Albatross

The Giant

Albatross

An albatross is the grandest living flying machine on Earth. An albatross is bone, feathers, muscle, and the wind. An albatross is an art deco bird, striking of pattern, clean of line, epic in travels, heroically faithful. A parent albatross may fly more than 10,000 miles (16,000 kilometers) to deliver one meal to its chick. Wielding the longest wings in nature—up to eleven and a half feet (3.5 meters)—albatrosses can glide hundreds of miles without flapping, crossing ocean basins, circumnavigating the globe. A 50-year-old albatross has flown, at least, 3.7 million miles (6 million kilometers). The places of albatrosses are beyond the inhabited limits of humanity, on spare, elemental islands that feel like the center of a water bound planet. Yet humans touch them in all their haunts. As a result, almost all albatross populations have declined significantly in recent decades. When its season for courtship many of the birds return to the land for the first time may be after four or five years at sea. A bird’s choice of mate largely determines whether its chick survives. Raising a chick requires both parents, so courtship often spans two years. Those in advanced courtship sit long intervals in close contact, tenderly preening each other’s heads and necks.
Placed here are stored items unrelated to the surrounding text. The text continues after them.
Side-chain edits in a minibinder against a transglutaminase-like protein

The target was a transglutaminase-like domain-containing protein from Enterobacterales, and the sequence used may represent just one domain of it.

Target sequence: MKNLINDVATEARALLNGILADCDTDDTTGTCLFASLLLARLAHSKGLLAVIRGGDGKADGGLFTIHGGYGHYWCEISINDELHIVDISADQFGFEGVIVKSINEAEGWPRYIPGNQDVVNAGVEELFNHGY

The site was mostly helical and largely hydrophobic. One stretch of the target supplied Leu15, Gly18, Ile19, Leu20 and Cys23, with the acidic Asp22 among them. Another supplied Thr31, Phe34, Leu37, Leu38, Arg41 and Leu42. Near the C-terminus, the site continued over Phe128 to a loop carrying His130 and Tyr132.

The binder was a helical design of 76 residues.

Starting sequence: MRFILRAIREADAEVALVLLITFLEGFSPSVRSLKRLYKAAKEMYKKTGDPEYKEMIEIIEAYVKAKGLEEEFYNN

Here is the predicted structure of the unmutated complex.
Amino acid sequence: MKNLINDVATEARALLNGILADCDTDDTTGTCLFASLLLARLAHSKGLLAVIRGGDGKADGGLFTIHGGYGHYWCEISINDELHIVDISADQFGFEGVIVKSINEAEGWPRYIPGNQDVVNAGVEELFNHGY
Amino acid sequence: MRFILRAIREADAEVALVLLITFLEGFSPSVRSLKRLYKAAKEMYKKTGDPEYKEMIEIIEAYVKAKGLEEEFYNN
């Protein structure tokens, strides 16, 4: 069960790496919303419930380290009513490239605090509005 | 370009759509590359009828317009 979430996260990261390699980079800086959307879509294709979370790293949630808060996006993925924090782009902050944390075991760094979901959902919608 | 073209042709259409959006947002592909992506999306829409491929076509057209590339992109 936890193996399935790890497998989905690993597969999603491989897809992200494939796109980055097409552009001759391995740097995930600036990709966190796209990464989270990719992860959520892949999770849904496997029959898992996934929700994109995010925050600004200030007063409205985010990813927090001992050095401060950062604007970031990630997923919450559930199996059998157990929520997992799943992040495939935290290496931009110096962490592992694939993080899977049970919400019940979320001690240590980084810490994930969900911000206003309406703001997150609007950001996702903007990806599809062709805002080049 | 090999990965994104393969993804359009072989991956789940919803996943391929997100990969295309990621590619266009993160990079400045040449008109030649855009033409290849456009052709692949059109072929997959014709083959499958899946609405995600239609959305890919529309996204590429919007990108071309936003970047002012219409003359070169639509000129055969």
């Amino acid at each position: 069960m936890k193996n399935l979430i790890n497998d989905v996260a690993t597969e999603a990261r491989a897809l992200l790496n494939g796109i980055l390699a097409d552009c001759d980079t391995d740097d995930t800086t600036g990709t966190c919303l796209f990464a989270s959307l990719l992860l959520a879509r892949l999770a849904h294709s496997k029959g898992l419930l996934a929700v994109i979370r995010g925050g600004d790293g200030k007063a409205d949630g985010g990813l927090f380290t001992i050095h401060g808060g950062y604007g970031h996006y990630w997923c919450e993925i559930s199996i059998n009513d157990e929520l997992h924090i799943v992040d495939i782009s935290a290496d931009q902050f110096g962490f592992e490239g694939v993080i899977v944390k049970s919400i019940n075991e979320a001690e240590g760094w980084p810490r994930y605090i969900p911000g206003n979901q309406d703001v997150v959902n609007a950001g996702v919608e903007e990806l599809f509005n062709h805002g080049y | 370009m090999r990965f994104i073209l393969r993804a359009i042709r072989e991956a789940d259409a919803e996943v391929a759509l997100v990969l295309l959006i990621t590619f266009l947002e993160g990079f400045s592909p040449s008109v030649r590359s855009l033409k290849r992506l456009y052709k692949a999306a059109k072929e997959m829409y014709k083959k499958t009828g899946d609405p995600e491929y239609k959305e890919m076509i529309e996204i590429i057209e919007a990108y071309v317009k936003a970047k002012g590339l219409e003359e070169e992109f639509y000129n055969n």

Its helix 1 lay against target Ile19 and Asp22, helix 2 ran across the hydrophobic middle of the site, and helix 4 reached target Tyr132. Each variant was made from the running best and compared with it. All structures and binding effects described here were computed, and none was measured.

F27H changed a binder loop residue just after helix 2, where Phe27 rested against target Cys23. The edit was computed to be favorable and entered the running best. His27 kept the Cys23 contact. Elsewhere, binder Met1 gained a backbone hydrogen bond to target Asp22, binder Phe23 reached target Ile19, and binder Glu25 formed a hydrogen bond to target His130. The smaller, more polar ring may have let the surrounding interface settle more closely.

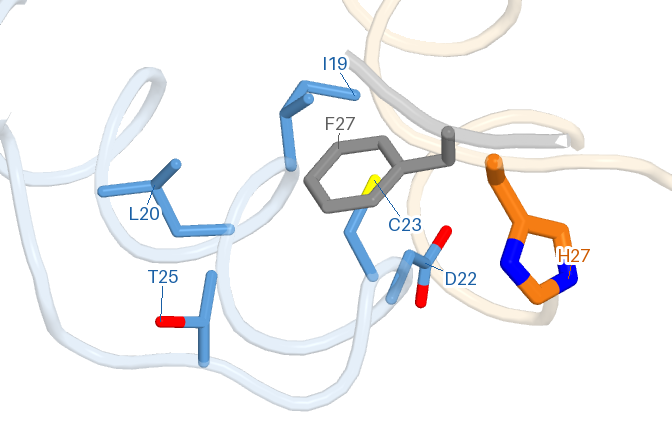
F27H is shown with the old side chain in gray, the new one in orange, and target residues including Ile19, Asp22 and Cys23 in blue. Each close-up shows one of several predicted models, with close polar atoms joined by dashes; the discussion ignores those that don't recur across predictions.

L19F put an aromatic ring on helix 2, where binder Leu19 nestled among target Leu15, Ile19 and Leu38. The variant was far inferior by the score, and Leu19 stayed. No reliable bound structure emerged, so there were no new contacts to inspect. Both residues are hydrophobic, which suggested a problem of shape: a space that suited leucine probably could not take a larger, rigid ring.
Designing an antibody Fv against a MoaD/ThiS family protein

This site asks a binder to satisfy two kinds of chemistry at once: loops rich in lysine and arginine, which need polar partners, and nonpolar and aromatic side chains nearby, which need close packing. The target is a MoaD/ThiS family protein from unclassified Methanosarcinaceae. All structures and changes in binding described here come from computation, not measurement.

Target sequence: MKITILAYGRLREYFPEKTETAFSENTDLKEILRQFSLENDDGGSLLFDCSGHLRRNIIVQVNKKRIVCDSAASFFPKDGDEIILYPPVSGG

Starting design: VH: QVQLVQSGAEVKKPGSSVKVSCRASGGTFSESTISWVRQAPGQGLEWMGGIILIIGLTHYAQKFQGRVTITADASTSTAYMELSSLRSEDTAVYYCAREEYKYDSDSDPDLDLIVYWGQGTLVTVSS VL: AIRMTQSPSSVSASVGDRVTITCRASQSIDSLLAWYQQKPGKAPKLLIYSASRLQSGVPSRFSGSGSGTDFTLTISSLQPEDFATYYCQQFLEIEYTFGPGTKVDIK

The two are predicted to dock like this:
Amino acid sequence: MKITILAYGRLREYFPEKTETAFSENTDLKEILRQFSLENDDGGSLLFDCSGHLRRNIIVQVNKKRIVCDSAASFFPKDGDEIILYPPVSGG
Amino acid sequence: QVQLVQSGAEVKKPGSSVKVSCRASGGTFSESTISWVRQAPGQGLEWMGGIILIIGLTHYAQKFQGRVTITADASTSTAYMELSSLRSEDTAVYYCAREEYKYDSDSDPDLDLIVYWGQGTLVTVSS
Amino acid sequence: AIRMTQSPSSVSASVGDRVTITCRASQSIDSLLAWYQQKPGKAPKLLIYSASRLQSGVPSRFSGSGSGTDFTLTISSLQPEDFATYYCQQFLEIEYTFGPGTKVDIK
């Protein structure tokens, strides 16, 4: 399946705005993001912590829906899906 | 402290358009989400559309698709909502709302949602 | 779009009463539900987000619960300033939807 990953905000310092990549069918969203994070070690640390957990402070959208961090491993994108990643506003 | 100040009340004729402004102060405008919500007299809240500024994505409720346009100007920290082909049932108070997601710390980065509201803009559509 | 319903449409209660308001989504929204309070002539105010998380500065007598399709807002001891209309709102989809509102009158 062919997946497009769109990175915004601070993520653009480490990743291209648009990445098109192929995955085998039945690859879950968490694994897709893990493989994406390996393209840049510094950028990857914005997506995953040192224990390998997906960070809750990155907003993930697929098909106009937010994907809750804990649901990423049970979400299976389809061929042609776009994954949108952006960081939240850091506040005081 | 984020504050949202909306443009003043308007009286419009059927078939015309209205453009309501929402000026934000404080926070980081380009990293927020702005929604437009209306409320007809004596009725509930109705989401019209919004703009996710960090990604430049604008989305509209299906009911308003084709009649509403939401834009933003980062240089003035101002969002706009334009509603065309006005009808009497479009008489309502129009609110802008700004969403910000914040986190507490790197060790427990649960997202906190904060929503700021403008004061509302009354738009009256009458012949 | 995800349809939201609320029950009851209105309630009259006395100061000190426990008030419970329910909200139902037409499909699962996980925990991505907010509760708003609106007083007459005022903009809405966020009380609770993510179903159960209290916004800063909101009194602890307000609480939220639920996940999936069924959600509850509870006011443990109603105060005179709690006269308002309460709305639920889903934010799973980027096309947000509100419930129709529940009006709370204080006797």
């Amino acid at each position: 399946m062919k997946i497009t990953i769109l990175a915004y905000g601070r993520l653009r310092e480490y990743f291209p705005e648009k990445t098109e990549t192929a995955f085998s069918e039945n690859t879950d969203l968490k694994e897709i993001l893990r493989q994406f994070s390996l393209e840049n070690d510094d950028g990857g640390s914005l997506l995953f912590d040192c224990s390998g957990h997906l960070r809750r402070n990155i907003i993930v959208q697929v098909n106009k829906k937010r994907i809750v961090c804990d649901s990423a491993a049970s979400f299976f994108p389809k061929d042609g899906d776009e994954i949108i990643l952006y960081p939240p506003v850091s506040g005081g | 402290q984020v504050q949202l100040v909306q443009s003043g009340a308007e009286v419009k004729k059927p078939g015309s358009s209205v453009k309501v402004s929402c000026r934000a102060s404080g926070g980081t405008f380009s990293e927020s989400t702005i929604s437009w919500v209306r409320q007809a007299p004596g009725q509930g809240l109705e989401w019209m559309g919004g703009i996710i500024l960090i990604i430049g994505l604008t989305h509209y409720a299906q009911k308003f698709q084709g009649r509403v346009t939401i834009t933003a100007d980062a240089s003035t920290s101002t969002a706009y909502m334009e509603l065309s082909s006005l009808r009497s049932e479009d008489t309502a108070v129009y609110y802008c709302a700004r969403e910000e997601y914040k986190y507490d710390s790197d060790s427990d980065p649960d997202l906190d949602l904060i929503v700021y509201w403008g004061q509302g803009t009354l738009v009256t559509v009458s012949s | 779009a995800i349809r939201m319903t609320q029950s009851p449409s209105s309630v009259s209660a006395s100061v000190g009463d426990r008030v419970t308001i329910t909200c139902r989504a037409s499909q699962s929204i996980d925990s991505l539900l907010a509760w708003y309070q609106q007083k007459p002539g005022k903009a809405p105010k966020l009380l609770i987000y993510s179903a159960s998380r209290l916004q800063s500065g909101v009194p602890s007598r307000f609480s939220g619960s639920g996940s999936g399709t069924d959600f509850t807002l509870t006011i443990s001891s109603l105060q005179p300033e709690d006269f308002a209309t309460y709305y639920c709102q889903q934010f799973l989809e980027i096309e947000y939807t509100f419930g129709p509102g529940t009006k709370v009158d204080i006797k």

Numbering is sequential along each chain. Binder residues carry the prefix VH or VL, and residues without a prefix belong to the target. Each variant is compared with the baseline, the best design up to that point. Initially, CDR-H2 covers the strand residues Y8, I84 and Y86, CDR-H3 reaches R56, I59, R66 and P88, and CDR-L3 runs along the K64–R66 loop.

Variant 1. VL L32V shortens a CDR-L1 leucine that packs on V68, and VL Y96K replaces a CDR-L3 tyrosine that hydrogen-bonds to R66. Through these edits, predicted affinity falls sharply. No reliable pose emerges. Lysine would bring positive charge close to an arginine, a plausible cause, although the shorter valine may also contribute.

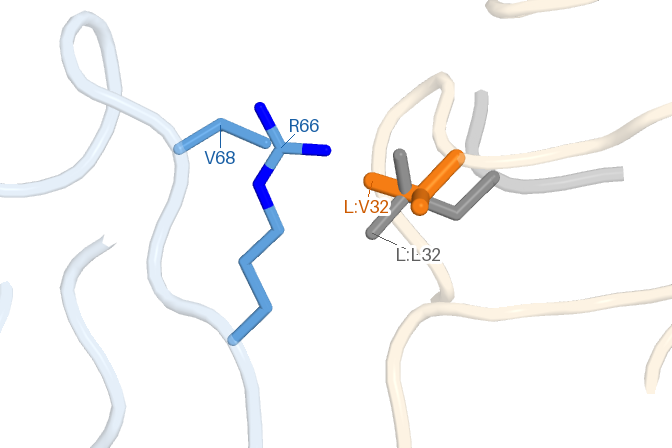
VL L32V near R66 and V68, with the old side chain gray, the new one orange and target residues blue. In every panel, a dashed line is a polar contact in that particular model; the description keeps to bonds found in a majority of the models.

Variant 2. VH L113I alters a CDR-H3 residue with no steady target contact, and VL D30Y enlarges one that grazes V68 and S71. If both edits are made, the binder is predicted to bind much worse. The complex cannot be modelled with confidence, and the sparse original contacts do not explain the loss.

This reinforces reliability and mutual care. Thus they begin a lifelong bond that will keep the wheel of life in motion. While flying one can hardly see any flapping of wings. Wind powers this mass-transit system. Many hurtle downwind; those going upwind weave into the air currents, catching the crosswind and sailing upward with their bellies windward, then turning downward into the breeze. Masterfully playing these two great forces of wind and gravity, they make near-effortless progress.